La Commission constate que les travailleurs de l'I.P.P.J. sont coincés entre, d'un côté, le respect dû aux décisions judiciaires et, de l'autre, celui dû à la déontologie du secteur. Cette position est inconfortable. Elle est également insatisfaisante tant pour les professionnels que pour le jeune et ses proches.

La Commission est d'avis que :

-          Les responsables de l'établissement fassent connaître leur malaise, par exemple, par un courrier adressé aux différentes autorités responsables de la situation (juge de la jeunesse, parquet, direction générale de l'aide à la jeunesse, ministre,…). Si cela s'avère nécessaire, la Commission n'aperçoit aucun inconvénient à ce que le présent avis soit joint à ce courrier.

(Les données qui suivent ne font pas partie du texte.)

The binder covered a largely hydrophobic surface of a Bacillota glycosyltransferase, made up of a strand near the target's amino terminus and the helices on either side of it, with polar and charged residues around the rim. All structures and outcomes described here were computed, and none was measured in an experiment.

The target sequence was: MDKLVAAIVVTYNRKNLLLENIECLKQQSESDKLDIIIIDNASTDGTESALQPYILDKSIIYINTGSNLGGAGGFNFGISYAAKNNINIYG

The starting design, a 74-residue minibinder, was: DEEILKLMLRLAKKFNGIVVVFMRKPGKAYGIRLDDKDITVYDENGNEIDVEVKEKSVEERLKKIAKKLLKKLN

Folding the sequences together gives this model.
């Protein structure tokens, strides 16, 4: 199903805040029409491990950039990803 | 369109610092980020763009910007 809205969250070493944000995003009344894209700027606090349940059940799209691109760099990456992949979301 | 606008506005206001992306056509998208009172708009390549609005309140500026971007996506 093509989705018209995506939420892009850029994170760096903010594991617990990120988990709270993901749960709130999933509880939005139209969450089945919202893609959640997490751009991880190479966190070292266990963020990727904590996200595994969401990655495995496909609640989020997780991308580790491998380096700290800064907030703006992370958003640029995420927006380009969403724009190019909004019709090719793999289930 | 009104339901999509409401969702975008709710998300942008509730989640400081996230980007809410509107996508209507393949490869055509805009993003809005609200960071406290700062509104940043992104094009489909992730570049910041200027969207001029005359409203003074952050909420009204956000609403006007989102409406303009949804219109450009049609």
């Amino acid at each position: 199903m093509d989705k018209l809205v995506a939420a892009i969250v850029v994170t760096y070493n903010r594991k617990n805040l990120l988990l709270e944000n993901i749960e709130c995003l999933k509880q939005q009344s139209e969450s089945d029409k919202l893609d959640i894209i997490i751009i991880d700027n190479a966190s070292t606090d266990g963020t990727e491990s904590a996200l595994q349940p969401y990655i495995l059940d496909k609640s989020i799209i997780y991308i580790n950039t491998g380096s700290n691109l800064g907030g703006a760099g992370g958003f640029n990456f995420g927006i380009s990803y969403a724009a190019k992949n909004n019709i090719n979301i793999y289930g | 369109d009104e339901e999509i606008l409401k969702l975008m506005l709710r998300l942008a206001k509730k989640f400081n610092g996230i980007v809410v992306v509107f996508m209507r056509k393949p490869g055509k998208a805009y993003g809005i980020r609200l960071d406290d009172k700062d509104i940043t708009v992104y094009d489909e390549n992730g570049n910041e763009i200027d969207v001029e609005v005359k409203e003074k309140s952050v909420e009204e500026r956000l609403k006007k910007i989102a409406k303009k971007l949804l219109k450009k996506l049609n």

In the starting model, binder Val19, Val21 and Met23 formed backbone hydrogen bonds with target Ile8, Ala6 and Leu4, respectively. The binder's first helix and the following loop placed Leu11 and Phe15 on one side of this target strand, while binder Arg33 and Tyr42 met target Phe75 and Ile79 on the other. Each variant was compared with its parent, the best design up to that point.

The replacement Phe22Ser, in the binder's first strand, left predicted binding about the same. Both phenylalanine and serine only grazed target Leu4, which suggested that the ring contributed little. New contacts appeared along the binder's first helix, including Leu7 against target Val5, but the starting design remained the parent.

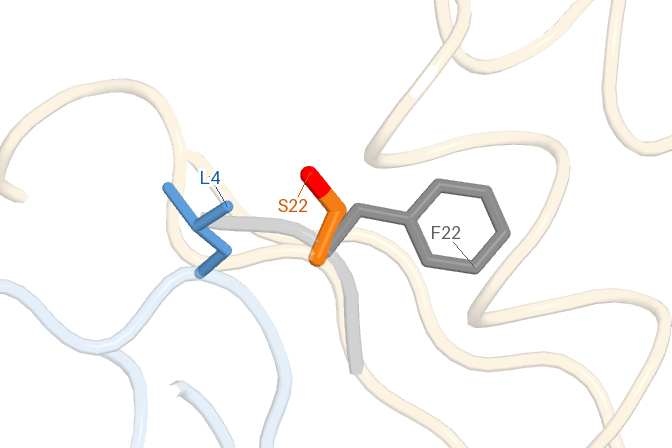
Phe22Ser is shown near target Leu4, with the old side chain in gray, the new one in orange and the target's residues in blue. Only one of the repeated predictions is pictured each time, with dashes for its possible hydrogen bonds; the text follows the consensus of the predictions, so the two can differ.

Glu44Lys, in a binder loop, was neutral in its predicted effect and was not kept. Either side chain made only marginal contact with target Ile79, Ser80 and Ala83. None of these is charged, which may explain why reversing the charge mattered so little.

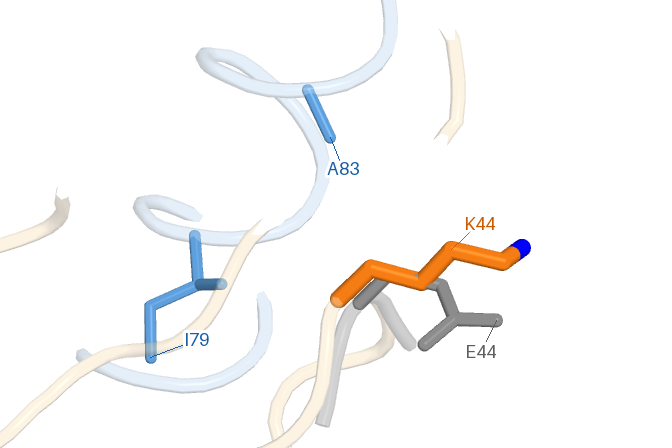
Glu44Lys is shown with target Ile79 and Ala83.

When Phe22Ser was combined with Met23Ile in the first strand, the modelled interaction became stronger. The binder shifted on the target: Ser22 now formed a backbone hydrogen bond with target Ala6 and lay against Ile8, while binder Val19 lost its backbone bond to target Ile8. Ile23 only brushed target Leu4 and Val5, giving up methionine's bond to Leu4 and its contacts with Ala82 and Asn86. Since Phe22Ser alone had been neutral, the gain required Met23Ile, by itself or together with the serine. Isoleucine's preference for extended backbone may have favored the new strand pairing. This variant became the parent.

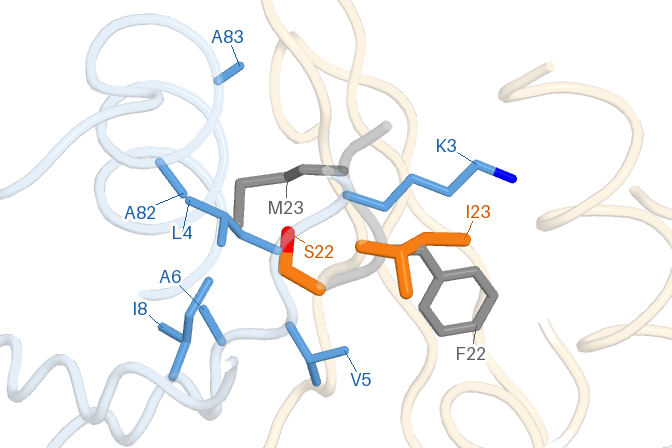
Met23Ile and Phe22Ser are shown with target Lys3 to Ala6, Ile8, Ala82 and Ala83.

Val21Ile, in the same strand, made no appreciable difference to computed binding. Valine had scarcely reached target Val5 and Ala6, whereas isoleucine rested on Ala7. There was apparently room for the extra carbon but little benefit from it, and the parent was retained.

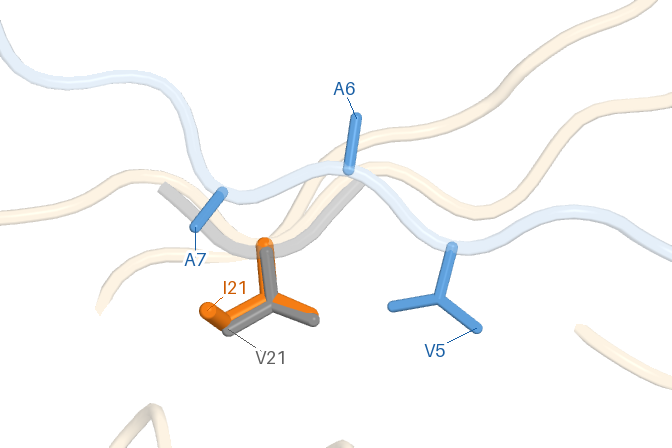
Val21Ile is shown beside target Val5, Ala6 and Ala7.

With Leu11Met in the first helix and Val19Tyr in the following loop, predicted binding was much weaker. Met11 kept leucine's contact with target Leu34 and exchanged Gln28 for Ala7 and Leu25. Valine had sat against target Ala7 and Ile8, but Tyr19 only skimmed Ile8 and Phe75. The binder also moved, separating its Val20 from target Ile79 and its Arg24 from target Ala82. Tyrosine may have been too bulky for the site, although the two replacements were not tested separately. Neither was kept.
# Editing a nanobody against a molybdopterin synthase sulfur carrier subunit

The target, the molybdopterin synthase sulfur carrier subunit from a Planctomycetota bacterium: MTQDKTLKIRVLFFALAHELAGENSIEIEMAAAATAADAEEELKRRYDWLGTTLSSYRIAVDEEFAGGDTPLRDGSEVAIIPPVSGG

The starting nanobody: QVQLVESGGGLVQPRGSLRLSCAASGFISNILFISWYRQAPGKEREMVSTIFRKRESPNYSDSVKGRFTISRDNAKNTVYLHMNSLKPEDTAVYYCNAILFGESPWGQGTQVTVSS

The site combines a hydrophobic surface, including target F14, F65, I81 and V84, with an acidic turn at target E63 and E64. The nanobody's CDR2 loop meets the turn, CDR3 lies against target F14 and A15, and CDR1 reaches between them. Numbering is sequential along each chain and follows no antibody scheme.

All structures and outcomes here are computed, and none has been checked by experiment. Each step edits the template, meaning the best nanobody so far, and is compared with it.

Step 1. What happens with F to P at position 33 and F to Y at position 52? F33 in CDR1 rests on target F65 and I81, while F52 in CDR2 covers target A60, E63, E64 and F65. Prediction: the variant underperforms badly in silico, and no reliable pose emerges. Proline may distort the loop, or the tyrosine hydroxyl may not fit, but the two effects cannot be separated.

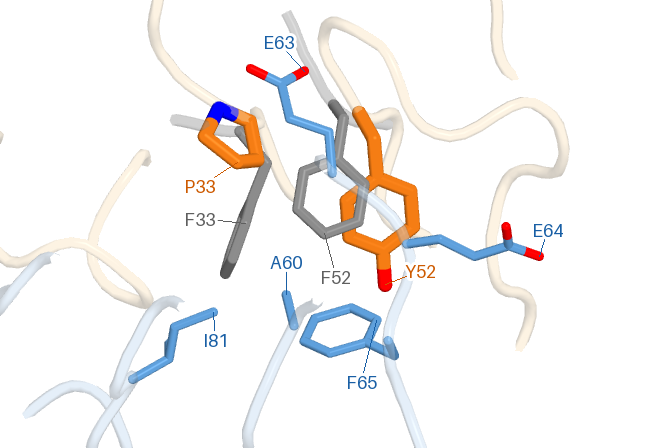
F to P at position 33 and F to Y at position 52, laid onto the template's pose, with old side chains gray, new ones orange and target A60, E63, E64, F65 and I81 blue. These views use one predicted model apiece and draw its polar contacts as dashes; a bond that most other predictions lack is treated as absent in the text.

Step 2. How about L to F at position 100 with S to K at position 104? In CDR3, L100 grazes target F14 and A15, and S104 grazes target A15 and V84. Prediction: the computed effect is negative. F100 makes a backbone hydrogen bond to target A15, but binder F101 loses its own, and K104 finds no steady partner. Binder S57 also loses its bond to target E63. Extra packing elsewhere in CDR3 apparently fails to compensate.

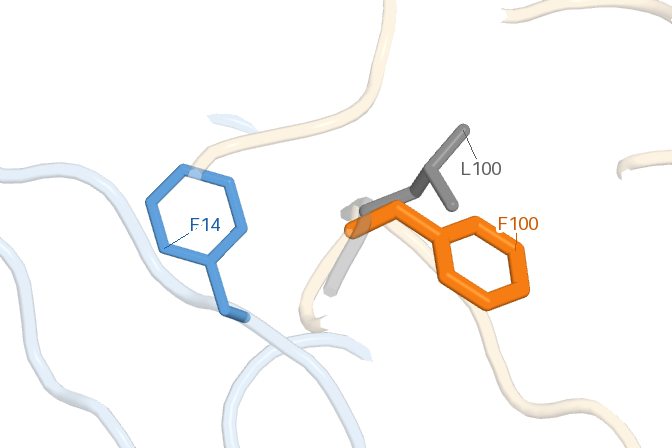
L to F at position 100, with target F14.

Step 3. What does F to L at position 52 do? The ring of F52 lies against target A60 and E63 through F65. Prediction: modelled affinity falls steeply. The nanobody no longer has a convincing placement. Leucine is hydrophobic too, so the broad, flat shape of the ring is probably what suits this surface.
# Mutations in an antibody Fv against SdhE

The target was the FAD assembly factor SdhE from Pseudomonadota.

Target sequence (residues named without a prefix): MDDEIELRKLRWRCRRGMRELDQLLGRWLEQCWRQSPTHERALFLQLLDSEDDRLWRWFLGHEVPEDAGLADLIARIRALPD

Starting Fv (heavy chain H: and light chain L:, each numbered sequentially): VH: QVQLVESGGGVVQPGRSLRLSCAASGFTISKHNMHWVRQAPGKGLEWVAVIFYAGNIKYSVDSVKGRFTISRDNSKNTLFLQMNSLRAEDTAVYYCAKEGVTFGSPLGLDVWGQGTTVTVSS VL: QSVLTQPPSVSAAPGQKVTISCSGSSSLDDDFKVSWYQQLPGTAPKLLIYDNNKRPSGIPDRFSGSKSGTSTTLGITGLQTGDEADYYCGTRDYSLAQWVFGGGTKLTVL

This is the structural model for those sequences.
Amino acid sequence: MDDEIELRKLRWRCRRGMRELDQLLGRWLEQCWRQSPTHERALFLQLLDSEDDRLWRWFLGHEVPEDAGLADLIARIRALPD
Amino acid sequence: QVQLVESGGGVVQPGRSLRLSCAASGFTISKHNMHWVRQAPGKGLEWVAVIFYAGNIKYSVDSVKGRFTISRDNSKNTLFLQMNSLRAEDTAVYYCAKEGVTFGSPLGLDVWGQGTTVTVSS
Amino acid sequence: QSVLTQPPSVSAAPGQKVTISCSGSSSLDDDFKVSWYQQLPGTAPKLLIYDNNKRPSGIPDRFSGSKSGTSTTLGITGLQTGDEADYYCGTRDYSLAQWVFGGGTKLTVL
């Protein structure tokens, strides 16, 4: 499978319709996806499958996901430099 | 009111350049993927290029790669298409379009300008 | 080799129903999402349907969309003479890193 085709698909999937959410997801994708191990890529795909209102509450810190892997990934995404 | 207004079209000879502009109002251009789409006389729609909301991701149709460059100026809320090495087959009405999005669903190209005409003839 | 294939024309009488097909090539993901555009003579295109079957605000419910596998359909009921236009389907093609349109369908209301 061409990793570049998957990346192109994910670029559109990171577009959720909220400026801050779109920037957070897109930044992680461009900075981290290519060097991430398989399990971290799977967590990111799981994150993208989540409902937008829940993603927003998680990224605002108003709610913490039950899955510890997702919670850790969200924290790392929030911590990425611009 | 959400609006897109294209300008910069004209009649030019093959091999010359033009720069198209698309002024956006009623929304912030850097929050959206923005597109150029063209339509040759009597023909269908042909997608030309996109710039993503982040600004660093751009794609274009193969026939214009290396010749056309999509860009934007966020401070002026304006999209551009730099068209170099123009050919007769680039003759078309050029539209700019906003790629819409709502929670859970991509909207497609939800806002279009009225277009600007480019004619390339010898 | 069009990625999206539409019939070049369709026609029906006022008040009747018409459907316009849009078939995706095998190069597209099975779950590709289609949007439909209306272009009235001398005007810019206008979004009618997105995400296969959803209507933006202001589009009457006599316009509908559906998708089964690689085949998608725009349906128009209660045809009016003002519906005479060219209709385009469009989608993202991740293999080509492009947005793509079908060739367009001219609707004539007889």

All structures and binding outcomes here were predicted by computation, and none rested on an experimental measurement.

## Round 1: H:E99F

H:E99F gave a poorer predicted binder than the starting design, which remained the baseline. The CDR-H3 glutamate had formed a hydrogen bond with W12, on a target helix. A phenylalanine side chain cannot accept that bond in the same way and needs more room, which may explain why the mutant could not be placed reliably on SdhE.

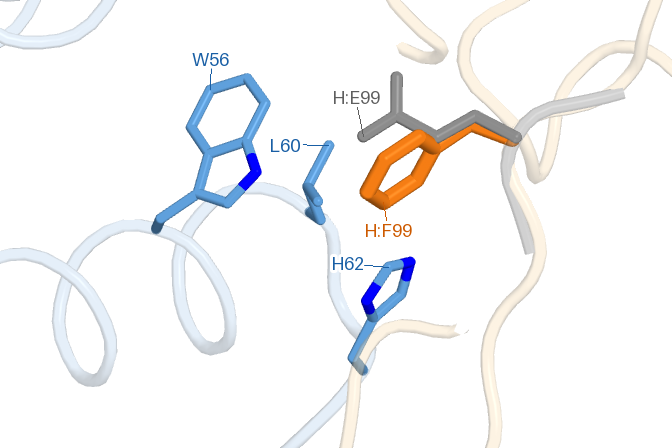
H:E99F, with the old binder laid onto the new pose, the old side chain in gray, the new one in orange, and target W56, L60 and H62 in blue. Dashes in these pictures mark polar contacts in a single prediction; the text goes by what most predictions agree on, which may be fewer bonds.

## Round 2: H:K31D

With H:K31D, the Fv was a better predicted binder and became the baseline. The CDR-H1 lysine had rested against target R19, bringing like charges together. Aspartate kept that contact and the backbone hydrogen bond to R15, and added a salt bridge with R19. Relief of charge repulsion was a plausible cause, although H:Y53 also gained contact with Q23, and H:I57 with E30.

-          Ce malaise doit être relevé dans les rapports transmis à l'autorité de placement en lui expliquant, concrètement et avec des exemples à l'appui, en quoi le travail éducatif est affecté par l'interdiction de sortie;

-          Des réunions de concertation doivent être organisées à l'initiative du secteur de l'aide à la jeunesse pour, d'une part, mieux faire connaître les projets pédagogiques des I.P.P.J.aux magistrats et, d'autre part, pour favoriser le respect du travail de chacun et des dimensions éducatives auxquelles sont tenus les professionnels du secteur.  

 

 

Le présent avis a été rendu lors de la séance du 16 juin 2010 de la présente Commission.